他不得不承认他现在有一些无措,因为在刚才那样地逼问下,江缅给他的答案依旧只是“不知道该怎么办”、“没有办法”、“不得已”。
他明明告诉过对方可以怎么做,自己不是跟他说了可以帮他吗?
难道还有什么地方不能体现出自己的感情,不能体现出自己对他的情感?
为什么依旧不愿意向他请求?
为什么依旧要等他自己开口?
为什么依旧……...................要欺骗他?
温如白想不明白,或者他怕,怕想明白了江缅在他心里的形象也就彻底破裂了。
那个一开始一见钟情、喜欢上的柔弱的形象,那个在后续一点点让自己对他加深情感的受害者的形象,如果他在某一天发现自己一开始喜欢的那些形象,其实只是对方选择呈现出来的一部分,他应该为了后面相处中的情感而继续喜欢,还是……..放弃?
温如白不能确定,他不敢继续深想了,甚至希望时间赶快过去,快点过那一个半小时,让节目继续拍摄,至少不要,不要让他一个人在独自思考这些不该考虑的事情。
另外一边。
凌海迟微笑着看完了这一切,他靠在椅背上,透过的镜子,看到那个坐在床边把整张脸都埋在手心里的人,真是……............非常有趣的剧情呢。
虽然预料到了,他们可能会过来,会跟温如白说些什么,但他的本意只是想要多了解这个人, 没有想到会看到这样的一幕,
啧啧啧~
真是一条可怜虫,一个被隐瞒着,被虫茧包裹着的可怜虫。
看样子自己还做了件好事,替他给虫茧撕开了一条缝,就看这个可怜虫愿不愿意自己主动爬出来了,不愿意也没关系,有了缝隙,自己怎么样都能把他引诱出来。
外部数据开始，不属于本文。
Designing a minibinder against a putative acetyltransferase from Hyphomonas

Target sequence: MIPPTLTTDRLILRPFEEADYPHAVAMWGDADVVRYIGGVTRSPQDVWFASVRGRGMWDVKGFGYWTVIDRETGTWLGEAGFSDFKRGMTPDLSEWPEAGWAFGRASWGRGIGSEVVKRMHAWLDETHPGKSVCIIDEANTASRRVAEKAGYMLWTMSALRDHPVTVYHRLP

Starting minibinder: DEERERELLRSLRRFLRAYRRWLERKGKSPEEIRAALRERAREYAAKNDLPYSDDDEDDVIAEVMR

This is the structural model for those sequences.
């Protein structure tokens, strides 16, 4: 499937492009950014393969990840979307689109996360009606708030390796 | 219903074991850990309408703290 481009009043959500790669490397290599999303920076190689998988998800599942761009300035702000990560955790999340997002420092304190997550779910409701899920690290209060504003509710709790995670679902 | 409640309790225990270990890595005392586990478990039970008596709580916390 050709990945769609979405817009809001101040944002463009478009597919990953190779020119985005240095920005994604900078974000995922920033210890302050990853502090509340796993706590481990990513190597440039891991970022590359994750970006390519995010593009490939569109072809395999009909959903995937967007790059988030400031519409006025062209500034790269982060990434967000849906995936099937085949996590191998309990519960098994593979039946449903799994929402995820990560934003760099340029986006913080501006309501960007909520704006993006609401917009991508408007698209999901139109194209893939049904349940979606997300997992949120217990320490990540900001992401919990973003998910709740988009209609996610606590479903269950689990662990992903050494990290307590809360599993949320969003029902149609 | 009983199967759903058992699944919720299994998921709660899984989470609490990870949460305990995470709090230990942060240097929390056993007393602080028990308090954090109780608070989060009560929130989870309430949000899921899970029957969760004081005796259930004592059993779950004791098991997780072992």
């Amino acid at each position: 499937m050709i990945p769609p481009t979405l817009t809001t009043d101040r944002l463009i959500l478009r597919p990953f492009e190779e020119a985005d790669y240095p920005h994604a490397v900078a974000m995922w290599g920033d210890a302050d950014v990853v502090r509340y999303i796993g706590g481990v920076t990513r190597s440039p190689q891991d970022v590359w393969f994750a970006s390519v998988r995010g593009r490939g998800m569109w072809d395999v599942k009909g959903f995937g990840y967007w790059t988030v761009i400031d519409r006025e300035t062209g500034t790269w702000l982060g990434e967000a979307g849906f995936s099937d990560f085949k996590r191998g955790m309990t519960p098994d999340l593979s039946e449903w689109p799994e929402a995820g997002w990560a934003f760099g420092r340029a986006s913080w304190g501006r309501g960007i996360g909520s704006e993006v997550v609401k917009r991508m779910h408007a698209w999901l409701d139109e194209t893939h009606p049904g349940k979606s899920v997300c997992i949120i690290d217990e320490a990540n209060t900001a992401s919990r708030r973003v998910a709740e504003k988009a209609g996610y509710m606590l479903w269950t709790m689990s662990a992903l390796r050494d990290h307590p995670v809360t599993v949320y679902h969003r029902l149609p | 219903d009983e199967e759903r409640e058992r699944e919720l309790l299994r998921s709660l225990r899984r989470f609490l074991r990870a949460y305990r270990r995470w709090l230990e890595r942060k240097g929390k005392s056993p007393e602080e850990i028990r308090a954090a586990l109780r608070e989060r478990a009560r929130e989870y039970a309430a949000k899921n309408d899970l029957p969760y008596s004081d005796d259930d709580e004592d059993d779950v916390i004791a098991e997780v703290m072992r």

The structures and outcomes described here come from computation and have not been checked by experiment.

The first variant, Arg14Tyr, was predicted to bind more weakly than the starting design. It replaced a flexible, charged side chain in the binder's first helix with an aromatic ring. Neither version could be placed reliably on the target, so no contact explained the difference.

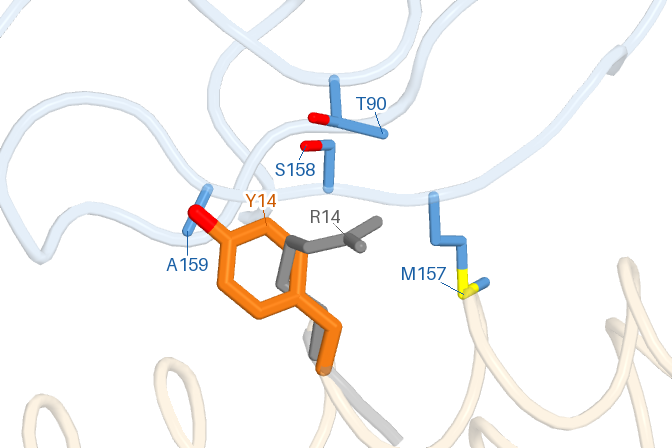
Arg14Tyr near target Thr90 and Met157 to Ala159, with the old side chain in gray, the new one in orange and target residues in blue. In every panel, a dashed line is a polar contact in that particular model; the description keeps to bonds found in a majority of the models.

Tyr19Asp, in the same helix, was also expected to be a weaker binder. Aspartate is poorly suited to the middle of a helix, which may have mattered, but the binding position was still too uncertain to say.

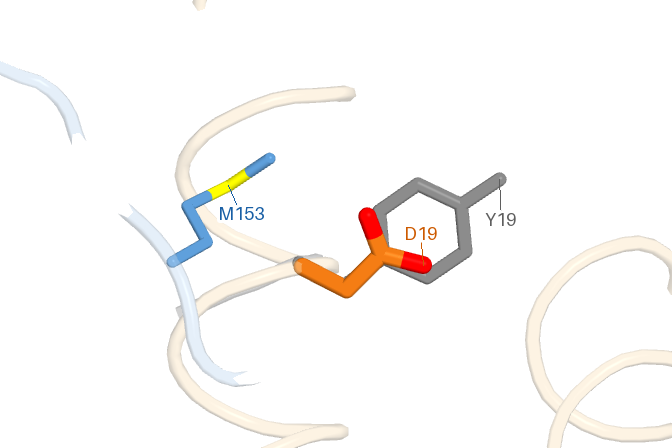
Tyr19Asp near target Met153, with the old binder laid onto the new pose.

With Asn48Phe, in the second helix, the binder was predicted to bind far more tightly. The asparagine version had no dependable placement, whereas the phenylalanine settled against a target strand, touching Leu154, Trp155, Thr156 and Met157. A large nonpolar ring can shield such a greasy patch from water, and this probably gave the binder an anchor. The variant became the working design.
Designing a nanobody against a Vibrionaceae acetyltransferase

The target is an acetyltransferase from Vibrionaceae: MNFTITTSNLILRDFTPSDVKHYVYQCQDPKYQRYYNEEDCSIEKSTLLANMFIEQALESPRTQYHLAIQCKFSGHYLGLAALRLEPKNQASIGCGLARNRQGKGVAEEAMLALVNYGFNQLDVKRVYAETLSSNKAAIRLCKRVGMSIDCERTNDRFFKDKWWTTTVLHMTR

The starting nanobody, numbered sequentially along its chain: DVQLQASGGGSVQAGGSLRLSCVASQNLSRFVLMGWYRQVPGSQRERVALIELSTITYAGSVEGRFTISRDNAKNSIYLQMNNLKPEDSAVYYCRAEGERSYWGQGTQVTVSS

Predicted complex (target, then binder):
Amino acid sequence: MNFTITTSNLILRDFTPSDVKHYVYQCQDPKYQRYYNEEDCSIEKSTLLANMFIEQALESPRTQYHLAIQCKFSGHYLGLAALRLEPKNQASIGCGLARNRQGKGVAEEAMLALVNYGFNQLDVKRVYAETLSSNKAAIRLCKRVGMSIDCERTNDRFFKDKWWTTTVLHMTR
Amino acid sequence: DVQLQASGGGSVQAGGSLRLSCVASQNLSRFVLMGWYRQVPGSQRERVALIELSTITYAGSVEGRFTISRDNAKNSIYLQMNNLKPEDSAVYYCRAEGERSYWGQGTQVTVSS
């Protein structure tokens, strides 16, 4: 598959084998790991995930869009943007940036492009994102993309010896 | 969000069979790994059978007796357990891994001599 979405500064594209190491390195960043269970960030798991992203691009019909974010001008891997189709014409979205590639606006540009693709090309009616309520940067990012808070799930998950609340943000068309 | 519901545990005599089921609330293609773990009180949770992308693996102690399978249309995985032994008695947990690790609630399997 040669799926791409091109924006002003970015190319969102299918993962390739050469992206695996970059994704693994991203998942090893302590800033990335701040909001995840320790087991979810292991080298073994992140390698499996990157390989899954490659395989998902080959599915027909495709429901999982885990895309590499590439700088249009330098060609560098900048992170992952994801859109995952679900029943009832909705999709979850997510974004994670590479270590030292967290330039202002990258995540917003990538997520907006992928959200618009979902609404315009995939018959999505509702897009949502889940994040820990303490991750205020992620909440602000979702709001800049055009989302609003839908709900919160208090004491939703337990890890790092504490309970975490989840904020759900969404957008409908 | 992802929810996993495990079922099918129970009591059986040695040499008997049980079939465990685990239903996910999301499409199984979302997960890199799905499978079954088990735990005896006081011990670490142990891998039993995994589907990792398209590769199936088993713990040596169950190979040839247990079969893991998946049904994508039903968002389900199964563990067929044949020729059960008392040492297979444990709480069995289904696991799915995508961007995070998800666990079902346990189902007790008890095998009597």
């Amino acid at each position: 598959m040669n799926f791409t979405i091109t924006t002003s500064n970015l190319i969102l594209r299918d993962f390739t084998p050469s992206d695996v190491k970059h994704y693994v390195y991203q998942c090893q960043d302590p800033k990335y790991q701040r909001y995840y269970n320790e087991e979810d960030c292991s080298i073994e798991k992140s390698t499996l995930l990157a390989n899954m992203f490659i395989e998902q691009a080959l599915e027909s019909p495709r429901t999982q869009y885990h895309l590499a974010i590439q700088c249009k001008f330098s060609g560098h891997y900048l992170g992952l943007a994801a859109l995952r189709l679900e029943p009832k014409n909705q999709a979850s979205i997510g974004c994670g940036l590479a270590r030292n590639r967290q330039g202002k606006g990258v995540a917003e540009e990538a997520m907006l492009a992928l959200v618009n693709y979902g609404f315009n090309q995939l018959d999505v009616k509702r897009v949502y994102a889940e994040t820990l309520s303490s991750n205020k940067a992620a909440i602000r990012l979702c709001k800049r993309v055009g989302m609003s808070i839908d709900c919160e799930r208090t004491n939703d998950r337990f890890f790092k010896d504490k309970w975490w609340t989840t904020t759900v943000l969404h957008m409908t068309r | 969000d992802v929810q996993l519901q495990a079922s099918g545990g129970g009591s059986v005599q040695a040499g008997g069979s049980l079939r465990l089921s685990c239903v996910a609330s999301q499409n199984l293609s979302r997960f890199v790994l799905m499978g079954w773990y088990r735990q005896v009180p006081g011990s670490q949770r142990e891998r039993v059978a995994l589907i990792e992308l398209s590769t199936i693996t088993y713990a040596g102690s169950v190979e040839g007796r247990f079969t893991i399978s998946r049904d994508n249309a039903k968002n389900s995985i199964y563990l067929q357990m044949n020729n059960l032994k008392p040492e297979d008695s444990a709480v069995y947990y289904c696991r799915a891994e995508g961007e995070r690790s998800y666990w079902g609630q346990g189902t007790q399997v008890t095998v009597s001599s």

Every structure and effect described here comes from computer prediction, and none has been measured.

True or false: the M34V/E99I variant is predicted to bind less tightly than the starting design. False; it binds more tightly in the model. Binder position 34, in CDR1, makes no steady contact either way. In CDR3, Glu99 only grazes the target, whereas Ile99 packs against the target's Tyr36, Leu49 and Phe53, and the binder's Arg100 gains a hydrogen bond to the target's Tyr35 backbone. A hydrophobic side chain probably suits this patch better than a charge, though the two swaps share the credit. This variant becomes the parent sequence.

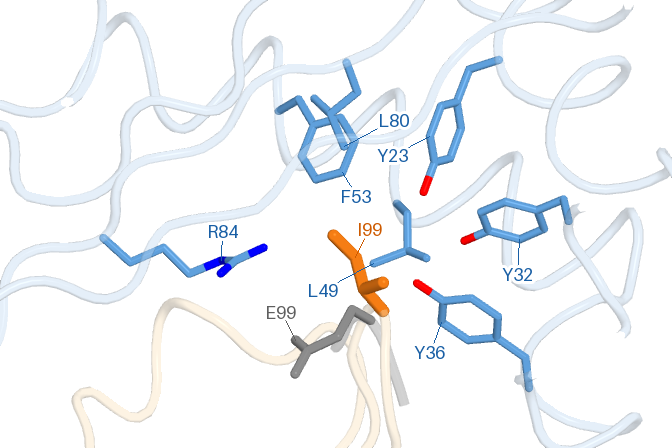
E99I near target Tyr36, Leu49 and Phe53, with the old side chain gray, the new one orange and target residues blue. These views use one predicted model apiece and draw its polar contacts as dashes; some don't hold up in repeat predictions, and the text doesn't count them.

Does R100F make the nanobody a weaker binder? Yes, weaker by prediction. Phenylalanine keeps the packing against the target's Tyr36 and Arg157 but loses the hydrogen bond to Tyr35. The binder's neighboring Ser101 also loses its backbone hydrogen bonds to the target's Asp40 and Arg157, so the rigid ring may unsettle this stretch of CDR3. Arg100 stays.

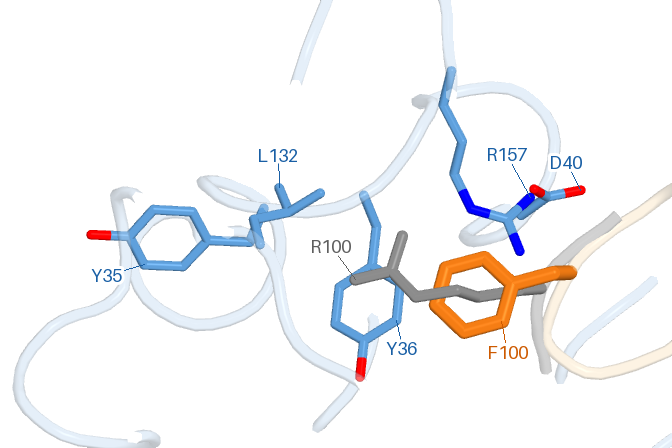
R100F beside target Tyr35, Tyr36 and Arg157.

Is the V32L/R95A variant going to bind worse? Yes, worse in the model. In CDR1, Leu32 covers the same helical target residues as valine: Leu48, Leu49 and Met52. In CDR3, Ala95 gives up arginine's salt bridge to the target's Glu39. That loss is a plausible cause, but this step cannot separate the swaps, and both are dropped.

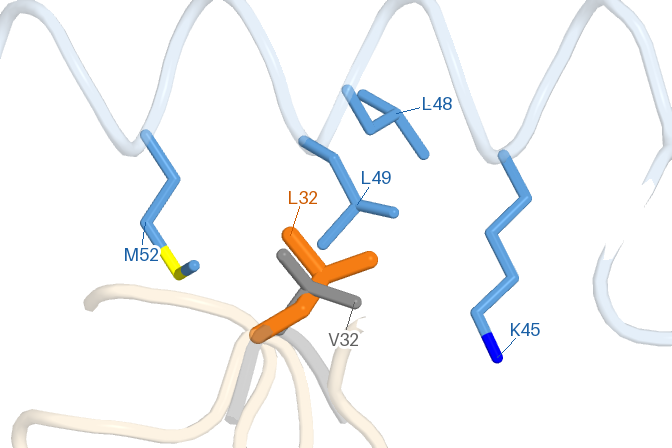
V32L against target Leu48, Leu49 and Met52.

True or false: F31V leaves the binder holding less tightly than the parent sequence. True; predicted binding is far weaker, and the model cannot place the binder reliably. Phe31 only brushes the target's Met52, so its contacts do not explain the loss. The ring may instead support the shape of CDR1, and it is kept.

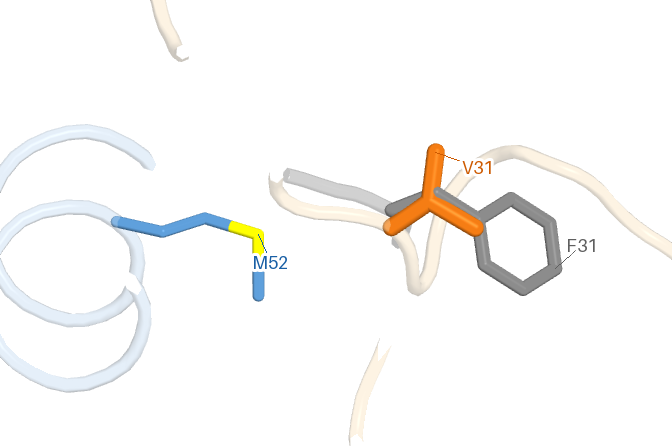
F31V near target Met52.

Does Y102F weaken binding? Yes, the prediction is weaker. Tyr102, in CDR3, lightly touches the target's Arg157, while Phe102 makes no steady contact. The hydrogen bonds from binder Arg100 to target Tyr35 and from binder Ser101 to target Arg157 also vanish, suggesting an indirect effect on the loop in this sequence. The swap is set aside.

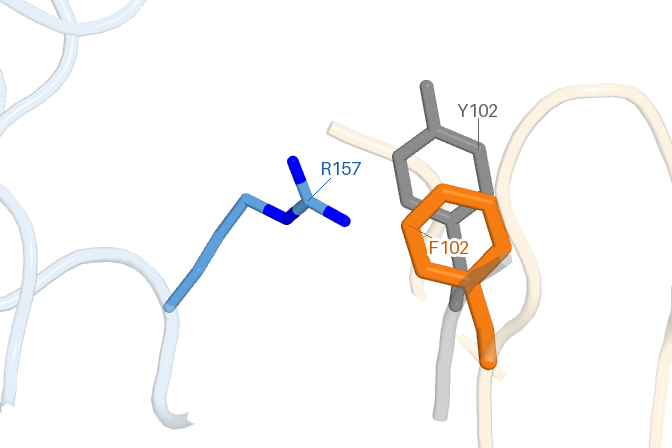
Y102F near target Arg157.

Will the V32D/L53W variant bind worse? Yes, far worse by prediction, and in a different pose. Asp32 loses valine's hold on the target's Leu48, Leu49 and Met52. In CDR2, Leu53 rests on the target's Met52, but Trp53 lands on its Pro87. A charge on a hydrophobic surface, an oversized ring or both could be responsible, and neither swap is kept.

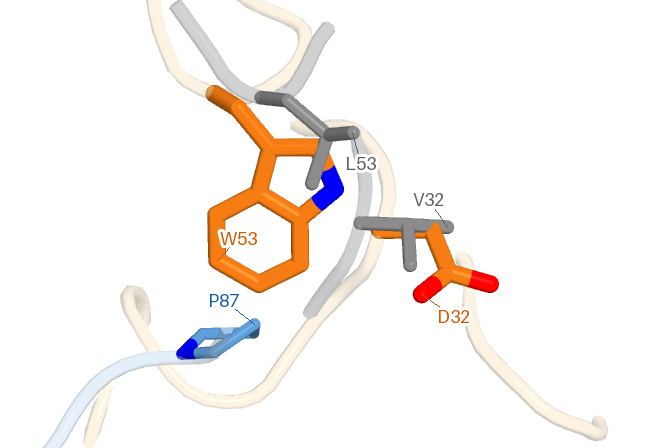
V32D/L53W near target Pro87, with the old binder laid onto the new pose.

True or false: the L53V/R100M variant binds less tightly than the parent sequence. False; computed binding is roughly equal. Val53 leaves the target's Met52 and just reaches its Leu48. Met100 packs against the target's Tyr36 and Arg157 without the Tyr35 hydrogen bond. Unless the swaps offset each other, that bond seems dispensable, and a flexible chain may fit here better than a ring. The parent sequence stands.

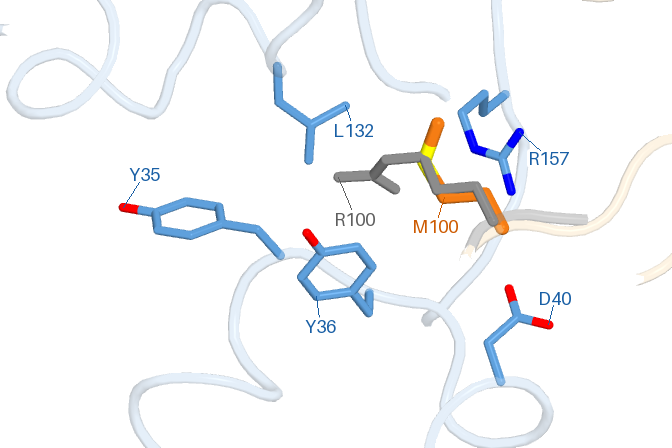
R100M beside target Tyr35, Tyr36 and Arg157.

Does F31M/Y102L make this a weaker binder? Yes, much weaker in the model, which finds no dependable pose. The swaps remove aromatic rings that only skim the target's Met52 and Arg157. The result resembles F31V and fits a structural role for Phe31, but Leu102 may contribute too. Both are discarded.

江缅离开了温如白的房间后,走到自己的门口,自己房门门口游绍丞站在那里,正靠在墙上,像是等了有一会儿了。
听到声音游绍丞抬起头注意到江缅从温如白的房间走出来,看着对方像是被抛弃了的狗一样,整个人都有一股颓然感。
怎么回事?那是游绍丞从来没有在江缅身上见过的样子,他本来是想要问今天究竟为什么那么奇怪,但突然也没有开口了。